Royal Commission on Corporate Concentration
- Commissioners: Robert Bryce (Chair); Pierre Nadeau; Robert Warren Vincent Dickerson;
- Inquiry period: 22 April 1975 – 17 March 1978

= Royal Commission on Corporate Concentration =

The Royal Commission on Corporate Concentration was a royal commission created in 1975 to study corporate concentration in Canada.

== History ==
The commission was created by the Canadian federal government under Prime Minister Pierre Trudeau through Part I of the Inquiries Act by
Order in Council of 1 May 1975, P.C. 1975–999, to study corporate concentration in Canada. It was created in the wake of a failed attempt by Power Corporation of Canada to gain control over Argus Corporation.

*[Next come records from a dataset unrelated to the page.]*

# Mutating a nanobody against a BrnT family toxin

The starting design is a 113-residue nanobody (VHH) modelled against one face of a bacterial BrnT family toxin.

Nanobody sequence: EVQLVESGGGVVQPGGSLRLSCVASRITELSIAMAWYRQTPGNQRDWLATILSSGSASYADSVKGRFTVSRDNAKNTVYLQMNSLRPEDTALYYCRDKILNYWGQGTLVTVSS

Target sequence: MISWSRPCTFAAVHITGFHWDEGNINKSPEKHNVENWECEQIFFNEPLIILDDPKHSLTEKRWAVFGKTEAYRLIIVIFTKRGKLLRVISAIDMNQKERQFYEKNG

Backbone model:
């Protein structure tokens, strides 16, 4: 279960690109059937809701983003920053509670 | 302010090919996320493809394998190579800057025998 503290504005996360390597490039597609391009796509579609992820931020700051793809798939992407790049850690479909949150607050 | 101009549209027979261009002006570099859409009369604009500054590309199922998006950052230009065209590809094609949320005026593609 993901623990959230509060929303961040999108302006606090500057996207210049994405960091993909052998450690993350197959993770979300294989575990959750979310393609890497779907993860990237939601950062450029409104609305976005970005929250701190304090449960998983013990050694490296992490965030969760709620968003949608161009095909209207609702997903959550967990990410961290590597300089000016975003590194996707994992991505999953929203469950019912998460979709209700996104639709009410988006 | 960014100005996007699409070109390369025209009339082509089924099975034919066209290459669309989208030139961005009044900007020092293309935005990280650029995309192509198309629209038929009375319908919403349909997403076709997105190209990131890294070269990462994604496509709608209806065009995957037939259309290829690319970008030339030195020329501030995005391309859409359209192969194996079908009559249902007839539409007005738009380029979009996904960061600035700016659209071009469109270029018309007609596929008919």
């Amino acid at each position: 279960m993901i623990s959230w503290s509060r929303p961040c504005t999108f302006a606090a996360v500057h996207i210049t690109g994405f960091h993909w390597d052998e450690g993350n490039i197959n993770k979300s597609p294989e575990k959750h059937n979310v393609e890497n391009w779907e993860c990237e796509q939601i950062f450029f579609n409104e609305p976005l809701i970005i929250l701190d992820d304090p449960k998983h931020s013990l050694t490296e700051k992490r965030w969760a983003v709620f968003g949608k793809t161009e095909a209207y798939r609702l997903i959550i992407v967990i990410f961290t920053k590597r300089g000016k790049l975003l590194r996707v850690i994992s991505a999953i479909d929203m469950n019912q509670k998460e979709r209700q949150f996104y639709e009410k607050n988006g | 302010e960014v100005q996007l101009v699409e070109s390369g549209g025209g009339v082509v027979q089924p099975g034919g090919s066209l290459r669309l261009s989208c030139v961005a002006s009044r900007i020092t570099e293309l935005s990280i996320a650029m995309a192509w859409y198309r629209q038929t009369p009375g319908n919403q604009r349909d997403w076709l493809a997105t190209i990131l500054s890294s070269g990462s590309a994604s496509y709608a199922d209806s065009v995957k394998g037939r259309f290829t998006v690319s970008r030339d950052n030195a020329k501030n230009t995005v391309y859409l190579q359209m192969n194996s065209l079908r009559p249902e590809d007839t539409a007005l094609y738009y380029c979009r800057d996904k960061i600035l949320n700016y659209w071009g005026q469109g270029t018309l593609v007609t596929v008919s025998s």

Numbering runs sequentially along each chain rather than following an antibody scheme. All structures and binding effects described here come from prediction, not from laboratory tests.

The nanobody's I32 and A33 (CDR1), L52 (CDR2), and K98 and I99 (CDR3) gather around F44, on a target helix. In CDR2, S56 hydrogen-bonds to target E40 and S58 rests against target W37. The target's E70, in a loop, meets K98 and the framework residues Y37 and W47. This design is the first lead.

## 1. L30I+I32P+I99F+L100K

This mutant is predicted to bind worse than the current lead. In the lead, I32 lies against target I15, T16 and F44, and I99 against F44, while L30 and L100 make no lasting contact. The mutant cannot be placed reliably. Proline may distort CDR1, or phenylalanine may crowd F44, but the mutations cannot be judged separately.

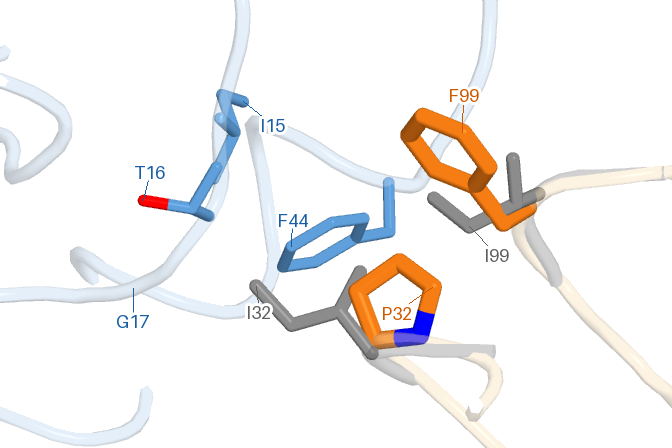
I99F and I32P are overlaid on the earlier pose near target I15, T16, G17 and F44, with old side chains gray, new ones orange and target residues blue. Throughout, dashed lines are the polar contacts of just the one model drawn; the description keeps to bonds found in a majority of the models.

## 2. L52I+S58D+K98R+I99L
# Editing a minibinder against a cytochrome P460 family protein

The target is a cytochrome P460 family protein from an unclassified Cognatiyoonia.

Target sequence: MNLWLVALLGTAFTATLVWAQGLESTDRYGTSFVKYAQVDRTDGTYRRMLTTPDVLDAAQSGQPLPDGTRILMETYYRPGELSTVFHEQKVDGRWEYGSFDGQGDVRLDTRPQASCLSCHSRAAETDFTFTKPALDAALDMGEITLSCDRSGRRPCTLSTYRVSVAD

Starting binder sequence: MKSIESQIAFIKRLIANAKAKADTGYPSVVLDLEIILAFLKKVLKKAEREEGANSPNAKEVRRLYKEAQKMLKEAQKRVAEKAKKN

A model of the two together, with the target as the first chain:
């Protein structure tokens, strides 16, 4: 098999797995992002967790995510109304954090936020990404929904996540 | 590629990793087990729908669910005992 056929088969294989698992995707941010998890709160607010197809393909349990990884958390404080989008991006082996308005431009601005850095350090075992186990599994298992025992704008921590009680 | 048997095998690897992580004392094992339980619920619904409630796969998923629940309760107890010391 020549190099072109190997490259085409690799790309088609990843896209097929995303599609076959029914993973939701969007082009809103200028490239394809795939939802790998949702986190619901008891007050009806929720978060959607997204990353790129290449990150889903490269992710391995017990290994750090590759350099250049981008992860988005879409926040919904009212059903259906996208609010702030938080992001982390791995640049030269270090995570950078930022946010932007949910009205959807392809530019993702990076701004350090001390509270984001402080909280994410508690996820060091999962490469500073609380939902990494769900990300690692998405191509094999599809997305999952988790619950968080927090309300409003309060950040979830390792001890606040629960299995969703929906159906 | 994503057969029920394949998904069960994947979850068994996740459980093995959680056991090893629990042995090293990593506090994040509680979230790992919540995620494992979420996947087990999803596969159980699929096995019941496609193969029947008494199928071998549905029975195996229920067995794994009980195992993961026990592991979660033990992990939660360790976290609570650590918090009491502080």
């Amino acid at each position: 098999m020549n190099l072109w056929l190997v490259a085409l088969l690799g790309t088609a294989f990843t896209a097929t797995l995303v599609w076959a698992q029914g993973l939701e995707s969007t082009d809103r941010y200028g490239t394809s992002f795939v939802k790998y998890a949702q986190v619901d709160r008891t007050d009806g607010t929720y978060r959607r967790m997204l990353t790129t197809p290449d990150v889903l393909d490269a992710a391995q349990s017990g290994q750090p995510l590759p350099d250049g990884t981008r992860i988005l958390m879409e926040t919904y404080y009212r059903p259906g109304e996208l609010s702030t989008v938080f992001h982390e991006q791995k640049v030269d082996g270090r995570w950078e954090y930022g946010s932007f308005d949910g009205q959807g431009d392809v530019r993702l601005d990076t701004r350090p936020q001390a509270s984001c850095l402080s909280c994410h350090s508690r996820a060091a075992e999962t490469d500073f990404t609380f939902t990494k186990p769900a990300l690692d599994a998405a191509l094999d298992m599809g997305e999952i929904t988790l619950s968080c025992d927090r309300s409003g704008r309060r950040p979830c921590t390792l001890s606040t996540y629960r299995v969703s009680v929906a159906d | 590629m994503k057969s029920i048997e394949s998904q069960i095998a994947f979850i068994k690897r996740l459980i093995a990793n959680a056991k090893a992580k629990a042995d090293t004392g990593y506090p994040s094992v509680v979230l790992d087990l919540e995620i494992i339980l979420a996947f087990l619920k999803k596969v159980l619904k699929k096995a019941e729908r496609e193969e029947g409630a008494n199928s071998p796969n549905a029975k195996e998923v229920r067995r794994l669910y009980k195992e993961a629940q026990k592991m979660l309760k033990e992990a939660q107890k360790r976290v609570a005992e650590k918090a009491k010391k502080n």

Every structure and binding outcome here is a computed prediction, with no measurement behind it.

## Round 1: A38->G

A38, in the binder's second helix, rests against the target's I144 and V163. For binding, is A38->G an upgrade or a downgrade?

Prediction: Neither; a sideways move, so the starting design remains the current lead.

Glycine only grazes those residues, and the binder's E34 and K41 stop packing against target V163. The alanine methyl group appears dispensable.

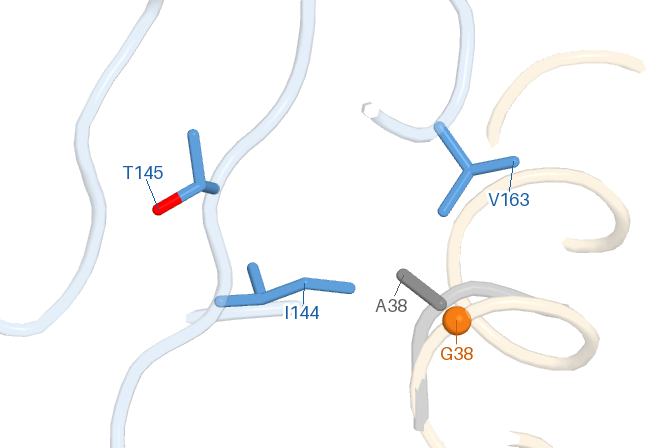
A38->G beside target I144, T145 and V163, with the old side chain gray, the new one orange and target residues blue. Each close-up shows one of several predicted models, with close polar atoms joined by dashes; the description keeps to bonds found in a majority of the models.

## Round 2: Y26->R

The commission, which was chaired by retired clerk of the Privy Council of Canada Robert Broughton Bryce of Ottawa and completed by tele-journalist Pierre Nadeau of Montreal, and lawyer Robert Warren Vincent Dickerson of Vancouver, was tasked with studying the nature and effect of corporate concentration, its economic and social implications, and whether any safeguards were required to protect the public interest; Dickerson had been in 1971 the lead co-author of Proposals for a New Business Corporations Law for Canada.

The commission presented its final report in 1978, which made a number of recommendation but also concluded that no "radical changes" in laws governing corporate activity were required at the time.

==Influence==

In 1986, the federal government of Brian Mulroney introduced the Competition Act, to change Canada's competition laws.